Shepherd Church is a nondenominational megachurch based in Porter Ranch, Los Angeles, California, USA. The senior pastor is Dudley Rutherford.

==History==
In 1977, around 300 congregants from the First Baptist Church of Van Nuys left the church and organized Faith Evangelical Church in Chatsworth, CA, later to be known as the Church at Rocky Peak.
 Pastor Harold Fickett Jr, former pastor of the Van Nuys church until 1975, returned to briefly pastor the small congregation from 1978 to 1981.

During this time, Pastor Jess Moody and the First Baptist Church of Van Nuys moved out of their building, having finalized its sale to The Church on the Way in 1988. The church began meeting in a few temporary venues under the name "Shepherd of the Hills," though the church remained baptist, having recently joined the Southern Baptist Convention. In 1990, the church acquired a larger property in Porter Ranch, and in 1991, construction was finished on its now historic, ranch-style building. However, due to a decline in membership and increased debt, as well as Pastor Moody's impending retirement, the church started looking to merge with another.

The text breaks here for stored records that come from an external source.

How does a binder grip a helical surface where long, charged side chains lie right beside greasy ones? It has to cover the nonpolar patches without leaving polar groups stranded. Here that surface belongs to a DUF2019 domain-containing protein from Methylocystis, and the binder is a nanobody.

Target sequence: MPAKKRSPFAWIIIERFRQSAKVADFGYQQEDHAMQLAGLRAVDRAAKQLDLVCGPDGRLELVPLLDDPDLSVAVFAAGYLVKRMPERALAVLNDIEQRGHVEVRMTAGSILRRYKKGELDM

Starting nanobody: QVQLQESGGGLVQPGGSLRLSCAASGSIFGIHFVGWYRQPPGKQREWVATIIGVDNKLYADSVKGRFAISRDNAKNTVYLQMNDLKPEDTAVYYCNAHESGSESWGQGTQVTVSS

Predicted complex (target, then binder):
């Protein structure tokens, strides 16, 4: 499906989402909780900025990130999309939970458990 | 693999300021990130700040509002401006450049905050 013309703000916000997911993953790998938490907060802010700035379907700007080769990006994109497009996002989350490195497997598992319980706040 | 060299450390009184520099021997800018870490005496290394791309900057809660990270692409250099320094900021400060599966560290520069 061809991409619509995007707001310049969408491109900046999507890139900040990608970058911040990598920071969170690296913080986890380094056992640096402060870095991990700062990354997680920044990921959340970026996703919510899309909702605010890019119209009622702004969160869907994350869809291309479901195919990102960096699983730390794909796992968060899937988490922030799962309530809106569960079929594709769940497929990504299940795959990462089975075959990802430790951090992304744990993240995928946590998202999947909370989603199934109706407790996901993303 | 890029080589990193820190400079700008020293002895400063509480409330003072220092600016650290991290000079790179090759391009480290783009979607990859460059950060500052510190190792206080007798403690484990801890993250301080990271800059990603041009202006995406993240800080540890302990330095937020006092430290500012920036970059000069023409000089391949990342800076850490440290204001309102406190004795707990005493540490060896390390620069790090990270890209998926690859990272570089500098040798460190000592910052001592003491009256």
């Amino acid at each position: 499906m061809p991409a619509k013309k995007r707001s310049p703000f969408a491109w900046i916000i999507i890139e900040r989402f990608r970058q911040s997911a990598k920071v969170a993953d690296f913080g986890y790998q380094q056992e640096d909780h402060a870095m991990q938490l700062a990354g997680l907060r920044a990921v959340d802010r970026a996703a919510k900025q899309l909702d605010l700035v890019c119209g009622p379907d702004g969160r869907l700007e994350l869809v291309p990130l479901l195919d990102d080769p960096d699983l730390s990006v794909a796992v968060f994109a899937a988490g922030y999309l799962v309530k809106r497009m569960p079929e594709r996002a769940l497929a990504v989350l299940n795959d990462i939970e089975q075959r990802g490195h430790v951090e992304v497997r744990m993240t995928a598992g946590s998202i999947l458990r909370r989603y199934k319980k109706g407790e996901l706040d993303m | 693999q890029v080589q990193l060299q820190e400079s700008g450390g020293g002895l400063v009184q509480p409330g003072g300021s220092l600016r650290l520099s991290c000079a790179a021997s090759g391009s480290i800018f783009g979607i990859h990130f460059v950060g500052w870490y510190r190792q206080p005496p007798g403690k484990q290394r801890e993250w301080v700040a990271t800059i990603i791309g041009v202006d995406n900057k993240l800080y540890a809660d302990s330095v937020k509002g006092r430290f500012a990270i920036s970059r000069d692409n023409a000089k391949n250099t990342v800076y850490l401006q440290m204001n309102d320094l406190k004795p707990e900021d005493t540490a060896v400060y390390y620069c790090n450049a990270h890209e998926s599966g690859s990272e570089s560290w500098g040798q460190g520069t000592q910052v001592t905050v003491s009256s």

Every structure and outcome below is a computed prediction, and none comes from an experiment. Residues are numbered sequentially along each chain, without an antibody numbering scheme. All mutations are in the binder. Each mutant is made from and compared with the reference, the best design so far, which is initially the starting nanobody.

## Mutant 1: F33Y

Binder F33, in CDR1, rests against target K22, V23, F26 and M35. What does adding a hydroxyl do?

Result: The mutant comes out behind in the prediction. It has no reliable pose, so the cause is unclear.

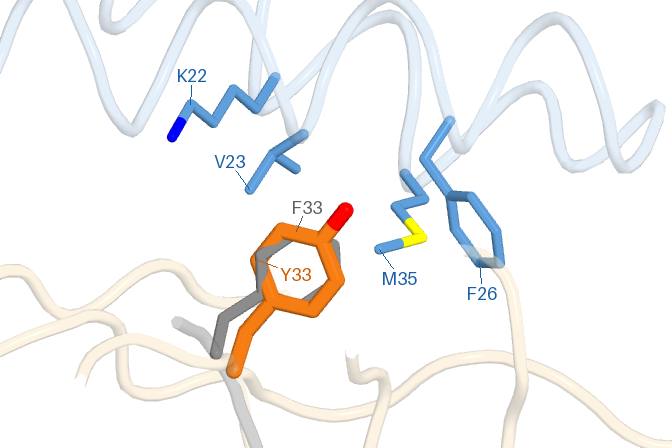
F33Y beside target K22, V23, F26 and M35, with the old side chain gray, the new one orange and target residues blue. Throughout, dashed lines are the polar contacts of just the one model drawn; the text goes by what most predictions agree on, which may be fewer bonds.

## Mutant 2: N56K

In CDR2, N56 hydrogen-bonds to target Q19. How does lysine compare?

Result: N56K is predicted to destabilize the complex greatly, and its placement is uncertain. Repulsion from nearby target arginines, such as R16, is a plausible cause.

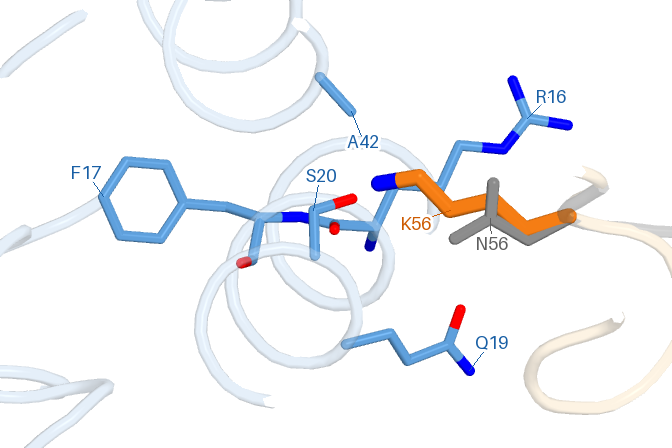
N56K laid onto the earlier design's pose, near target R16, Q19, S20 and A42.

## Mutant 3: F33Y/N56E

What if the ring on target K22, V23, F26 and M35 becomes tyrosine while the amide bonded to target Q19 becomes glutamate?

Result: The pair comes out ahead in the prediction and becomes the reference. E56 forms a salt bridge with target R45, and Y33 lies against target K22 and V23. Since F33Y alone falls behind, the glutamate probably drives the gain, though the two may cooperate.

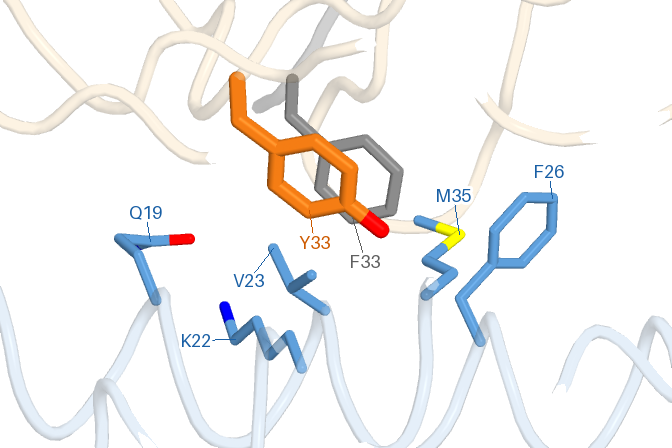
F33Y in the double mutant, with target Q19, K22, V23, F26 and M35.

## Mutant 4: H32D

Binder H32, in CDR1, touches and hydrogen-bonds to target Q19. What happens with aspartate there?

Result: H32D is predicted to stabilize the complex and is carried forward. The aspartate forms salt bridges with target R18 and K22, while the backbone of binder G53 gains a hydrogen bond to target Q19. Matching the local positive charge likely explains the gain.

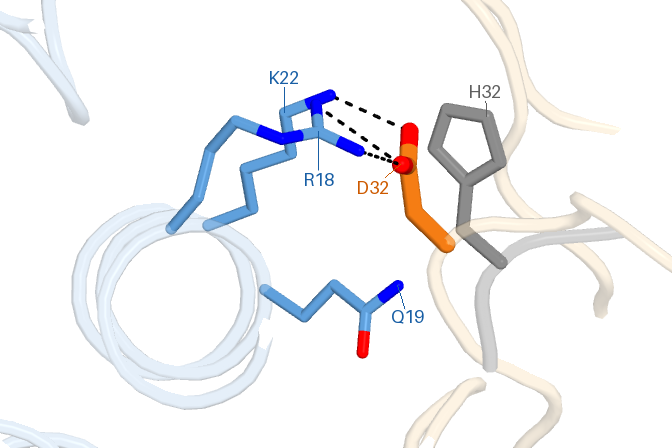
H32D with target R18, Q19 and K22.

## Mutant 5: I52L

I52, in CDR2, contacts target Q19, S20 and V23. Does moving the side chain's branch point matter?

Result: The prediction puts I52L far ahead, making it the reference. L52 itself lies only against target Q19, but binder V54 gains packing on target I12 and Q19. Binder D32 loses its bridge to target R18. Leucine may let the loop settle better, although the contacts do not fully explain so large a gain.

Just as the Van Nuys church was selling its building in 1987, Pastor Dudley Rutherford was appointed at a small church in Granada Hills named Hillcrest Christian Church. Over the next several years, the church experienced considerable growth and began outgrowing its building.

In 1995, after the Church at Rocky Peak turned down a merger with Shepherd of the Hills, Hillcrest Christian Church agreed to merge with Shepherd of the Hills, with the Granada Hills congregation moving to the Porter Ranch building and renting out the Granada Hills building, while Pastor Moody retired and was succeeded by Pastor Rutherford.

In 2010, the church opened campuses in Porter Ranch and Woodland Hills.

In 2017, it opened a new 3,500-seat auditorium at its main site.

According to a church census released in 2022, it claimed a weekly attendance of 6,162 people.